Given data -
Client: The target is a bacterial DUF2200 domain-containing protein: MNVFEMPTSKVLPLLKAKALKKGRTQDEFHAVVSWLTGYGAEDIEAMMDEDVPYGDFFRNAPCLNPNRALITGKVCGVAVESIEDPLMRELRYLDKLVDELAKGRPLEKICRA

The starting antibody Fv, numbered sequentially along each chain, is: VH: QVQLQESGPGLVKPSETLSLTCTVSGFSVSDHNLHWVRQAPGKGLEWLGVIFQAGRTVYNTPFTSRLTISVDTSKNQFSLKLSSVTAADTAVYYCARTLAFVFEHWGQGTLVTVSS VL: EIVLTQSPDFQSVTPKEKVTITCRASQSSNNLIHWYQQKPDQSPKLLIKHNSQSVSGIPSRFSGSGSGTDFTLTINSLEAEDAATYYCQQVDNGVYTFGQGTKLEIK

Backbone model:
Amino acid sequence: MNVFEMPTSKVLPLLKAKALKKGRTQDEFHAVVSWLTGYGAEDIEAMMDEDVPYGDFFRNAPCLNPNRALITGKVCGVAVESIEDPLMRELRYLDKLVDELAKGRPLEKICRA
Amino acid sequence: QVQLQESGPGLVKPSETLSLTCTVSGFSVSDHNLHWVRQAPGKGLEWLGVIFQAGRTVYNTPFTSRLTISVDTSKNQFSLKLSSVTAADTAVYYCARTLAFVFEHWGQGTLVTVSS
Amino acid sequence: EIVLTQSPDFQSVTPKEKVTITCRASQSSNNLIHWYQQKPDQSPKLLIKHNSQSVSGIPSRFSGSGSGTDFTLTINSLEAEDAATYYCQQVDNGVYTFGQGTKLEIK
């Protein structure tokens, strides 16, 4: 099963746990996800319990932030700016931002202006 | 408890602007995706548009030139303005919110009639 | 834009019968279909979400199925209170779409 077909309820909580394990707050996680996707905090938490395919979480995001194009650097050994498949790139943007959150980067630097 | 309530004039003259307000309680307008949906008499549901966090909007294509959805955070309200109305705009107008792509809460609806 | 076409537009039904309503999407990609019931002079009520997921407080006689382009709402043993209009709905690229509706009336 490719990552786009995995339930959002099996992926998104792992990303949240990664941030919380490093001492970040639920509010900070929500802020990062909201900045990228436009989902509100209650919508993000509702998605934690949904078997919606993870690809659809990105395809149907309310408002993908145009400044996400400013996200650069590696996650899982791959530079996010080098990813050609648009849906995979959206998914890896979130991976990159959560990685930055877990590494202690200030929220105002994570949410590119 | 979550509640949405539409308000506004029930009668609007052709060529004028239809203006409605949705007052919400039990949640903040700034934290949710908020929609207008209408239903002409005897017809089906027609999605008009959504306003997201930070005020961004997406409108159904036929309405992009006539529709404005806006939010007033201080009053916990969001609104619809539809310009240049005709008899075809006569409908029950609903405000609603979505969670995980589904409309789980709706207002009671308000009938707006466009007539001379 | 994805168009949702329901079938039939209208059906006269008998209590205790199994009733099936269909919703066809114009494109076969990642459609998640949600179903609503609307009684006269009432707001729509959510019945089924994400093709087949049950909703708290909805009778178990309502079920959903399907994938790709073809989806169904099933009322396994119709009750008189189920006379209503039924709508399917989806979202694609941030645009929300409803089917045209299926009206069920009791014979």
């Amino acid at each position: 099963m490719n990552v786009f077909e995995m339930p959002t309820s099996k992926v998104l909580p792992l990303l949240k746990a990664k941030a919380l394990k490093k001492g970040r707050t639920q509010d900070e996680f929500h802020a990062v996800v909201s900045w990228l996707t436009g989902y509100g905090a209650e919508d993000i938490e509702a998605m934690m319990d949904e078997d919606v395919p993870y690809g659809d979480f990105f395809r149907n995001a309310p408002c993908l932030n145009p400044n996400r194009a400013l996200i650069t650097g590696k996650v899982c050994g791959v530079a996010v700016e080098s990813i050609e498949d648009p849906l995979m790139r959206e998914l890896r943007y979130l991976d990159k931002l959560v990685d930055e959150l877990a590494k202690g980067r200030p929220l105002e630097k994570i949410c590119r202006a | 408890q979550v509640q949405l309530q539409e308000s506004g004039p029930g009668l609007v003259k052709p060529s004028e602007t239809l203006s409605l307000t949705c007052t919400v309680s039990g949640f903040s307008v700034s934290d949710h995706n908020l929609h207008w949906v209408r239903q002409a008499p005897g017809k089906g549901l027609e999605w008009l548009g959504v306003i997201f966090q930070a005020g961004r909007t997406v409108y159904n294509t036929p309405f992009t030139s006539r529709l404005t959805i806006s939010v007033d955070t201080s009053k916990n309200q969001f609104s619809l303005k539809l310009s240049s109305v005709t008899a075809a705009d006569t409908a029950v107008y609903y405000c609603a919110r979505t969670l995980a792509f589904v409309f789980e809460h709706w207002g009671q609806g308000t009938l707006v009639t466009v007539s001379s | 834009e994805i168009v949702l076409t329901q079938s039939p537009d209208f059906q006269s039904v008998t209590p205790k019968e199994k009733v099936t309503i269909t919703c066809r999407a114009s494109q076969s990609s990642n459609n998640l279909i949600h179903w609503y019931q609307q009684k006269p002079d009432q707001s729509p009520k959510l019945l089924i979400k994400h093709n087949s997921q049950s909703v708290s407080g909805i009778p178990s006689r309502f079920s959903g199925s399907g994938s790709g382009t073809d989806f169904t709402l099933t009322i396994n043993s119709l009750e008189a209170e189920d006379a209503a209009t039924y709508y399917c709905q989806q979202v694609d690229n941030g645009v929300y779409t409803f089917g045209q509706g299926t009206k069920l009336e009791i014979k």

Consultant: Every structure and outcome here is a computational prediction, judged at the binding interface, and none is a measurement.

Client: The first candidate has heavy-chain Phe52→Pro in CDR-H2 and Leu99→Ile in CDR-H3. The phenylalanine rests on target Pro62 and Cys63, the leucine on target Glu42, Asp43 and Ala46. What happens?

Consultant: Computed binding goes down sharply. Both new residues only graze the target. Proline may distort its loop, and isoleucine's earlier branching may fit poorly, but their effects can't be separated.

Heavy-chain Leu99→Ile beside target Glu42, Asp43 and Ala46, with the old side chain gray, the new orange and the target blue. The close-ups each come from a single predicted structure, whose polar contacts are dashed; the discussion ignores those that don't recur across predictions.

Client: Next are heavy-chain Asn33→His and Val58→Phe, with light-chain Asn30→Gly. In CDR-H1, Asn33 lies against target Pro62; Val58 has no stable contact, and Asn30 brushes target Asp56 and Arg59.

Task details -
All that belongs in your answer is the stretch of entries above from the line with "Client: The first" through the line with "Heavy-chain Leu99→Ile beside", printed exactly.

Solution to the exercise -
Client: The first candidate has heavy-chain Phe52→Pro in CDR-H2 and Leu99→Ile in CDR-H3. The phenylalanine rests on target Pro62 and Cys63, the leucine on target Glu42, Asp43 and Ala46. What happens?

Consultant: Computed binding goes down sharply. Both new residues only graze the target. Proline may distort its loop, and isoleucine's earlier branching may fit poorly, but their effects can't be separated.

Heavy-chain Leu99→Ile beside target Glu42, Asp43 and Ala46, with the old side chain gray, the new orange and the target blue. The close-ups each come from a single predicted structure, whose polar contacts are dashed; the discussion ignores those that don't recur across predictions.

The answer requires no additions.